→ **PROBLEM DETAILS**:
Taking the entries below from the top, restate each line exactly and end with the line containing "structure tokens, strides".

→ **LISTED ENTRIES**:
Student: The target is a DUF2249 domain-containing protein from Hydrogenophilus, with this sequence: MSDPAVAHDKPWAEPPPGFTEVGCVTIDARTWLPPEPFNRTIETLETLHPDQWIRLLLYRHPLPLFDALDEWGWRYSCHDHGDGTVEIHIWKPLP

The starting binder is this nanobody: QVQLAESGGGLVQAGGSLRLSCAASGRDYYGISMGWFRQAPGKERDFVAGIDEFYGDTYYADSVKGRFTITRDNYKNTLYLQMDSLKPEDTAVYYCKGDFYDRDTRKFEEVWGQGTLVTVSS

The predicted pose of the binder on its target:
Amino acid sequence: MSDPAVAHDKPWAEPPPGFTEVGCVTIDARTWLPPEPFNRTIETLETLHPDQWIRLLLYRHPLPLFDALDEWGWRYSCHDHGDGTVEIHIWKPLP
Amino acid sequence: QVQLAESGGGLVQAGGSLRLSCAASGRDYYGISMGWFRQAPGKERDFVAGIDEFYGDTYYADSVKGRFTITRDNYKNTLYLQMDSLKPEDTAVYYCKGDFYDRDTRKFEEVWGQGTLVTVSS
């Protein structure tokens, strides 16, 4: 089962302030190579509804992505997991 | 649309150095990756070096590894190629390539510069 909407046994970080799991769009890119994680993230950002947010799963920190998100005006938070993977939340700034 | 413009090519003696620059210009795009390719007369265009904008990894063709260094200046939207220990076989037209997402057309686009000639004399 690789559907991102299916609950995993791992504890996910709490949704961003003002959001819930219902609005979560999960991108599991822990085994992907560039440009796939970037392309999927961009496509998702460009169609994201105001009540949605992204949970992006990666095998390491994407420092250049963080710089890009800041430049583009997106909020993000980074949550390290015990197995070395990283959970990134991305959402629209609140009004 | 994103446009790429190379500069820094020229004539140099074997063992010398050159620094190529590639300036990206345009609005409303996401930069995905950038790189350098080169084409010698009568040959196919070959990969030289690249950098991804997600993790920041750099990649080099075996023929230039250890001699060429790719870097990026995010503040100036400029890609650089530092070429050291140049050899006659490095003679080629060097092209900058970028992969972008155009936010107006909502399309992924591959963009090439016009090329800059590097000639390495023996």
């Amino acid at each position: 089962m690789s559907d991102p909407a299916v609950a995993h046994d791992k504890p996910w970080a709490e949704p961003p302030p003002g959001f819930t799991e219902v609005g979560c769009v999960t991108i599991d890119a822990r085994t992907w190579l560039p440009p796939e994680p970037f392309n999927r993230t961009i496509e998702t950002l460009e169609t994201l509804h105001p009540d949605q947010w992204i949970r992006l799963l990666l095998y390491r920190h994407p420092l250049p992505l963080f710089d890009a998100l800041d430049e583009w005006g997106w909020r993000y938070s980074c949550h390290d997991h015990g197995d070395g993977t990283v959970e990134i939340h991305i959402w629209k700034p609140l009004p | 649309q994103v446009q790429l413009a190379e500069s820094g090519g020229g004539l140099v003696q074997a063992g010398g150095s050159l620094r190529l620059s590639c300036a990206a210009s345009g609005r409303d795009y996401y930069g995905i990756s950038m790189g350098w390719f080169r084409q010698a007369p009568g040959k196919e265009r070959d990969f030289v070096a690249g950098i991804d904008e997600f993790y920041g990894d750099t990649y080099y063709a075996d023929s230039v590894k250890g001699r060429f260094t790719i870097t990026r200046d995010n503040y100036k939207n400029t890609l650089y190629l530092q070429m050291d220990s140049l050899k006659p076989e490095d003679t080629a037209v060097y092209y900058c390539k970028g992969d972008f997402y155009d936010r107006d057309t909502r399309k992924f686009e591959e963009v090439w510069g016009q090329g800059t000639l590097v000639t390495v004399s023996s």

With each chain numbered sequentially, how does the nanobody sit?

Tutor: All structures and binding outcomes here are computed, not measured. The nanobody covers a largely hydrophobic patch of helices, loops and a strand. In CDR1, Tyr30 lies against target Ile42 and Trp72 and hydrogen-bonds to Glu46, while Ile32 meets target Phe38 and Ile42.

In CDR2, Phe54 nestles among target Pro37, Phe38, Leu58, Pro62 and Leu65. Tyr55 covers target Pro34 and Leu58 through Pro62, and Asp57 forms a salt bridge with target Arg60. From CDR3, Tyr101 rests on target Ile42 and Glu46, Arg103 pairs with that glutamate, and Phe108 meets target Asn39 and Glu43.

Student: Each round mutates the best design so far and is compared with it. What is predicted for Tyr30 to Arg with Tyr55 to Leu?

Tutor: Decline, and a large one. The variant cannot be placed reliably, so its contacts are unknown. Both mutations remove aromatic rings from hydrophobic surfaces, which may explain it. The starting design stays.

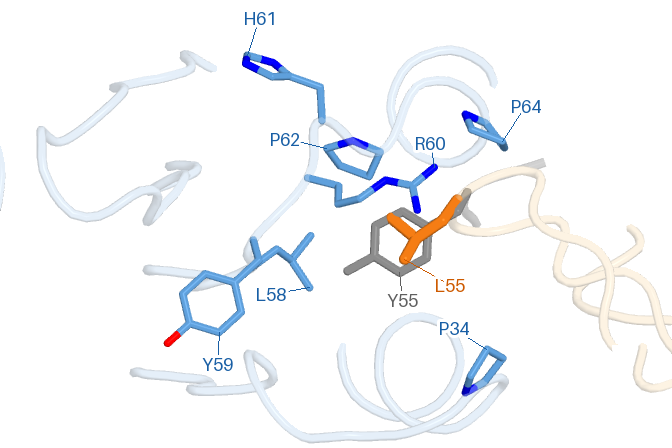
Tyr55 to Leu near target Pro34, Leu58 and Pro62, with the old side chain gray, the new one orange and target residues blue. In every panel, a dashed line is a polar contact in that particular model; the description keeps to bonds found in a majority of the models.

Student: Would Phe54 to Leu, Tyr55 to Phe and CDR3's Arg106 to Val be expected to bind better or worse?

→ **SOLVED EXERCISE**:
Student: The target is a DUF2249 domain-containing protein from Hydrogenophilus, with this sequence: MSDPAVAHDKPWAEPPPGFTEVGCVTIDARTWLPPEPFNRTIETLETLHPDQWIRLLLYRHPLPLFDALDEWGWRYSCHDHGDGTVEIHIWKPLP

The starting binder is this nanobody: QVQLAESGGGLVQAGGSLRLSCAASGRDYYGISMGWFRQAPGKERDFVAGIDEFYGDTYYADSVKGRFTITRDNYKNTLYLQMDSLKPEDTAVYYCKGDFYDRDTRKFEEVWGQGTLVTVSS

The predicted pose of the binder on its target:
Amino acid sequence: MSDPAVAHDKPWAEPPPGFTEVGCVTIDARTWLPPEPFNRTIETLETLHPDQWIRLLLYRHPLPLFDALDEWGWRYSCHDHGDGTVEIHIWKPLP
Amino acid sequence: QVQLAESGGGLVQAGGSLRLSCAASGRDYYGISMGWFRQAPGKERDFVAGIDEFYGDTYYADSVKGRFTITRDNYKNTLYLQMDSLKPEDTAVYYCKGDFYDRDTRKFEEVWGQGTLVTVSS
């Protein structure tokens, strides 16, 4: 089962302030190579509804992505997991 | 649309150095990756070096590894190629390539510069 909407046994970080799991769009890119994680993230950002947010799963920190998100005006938070993977939340700034 | 413009090519003696620059210009795009390719007369265009904008990894063709260094200046939207220990076989037209997402057309686009000639004399 690789559907991102299916609950995993791992504890996910709490949704961003003002959001819930219902609005979560999960991108599991822990085994992907560039440009796939970037392309999927961009496509998702460009169609994201105001009540949605992204949970992006990666095998390491994407420092250049963080710089890009800041430049583009997106909020993000980074949550390290015990197995070395990283959970990134991305959402629209609140009004 | 994103446009790429190379500069820094020229004539140099074997063992010398050159620094190529590639300036990206345009609005409303996401930069995905950038790189350098080169084409010698009568040959196919070959990969030289690249950098991804997600993790920041750099990649080099075996023929230039250890001699060429790719870097990026995010503040100036400029890609650089530092070429050291140049050899006659490095003679080629060097092209900058970028992969972008155009936010107006909502399309992924591959963009090439016009090329800059590097000639390495023996």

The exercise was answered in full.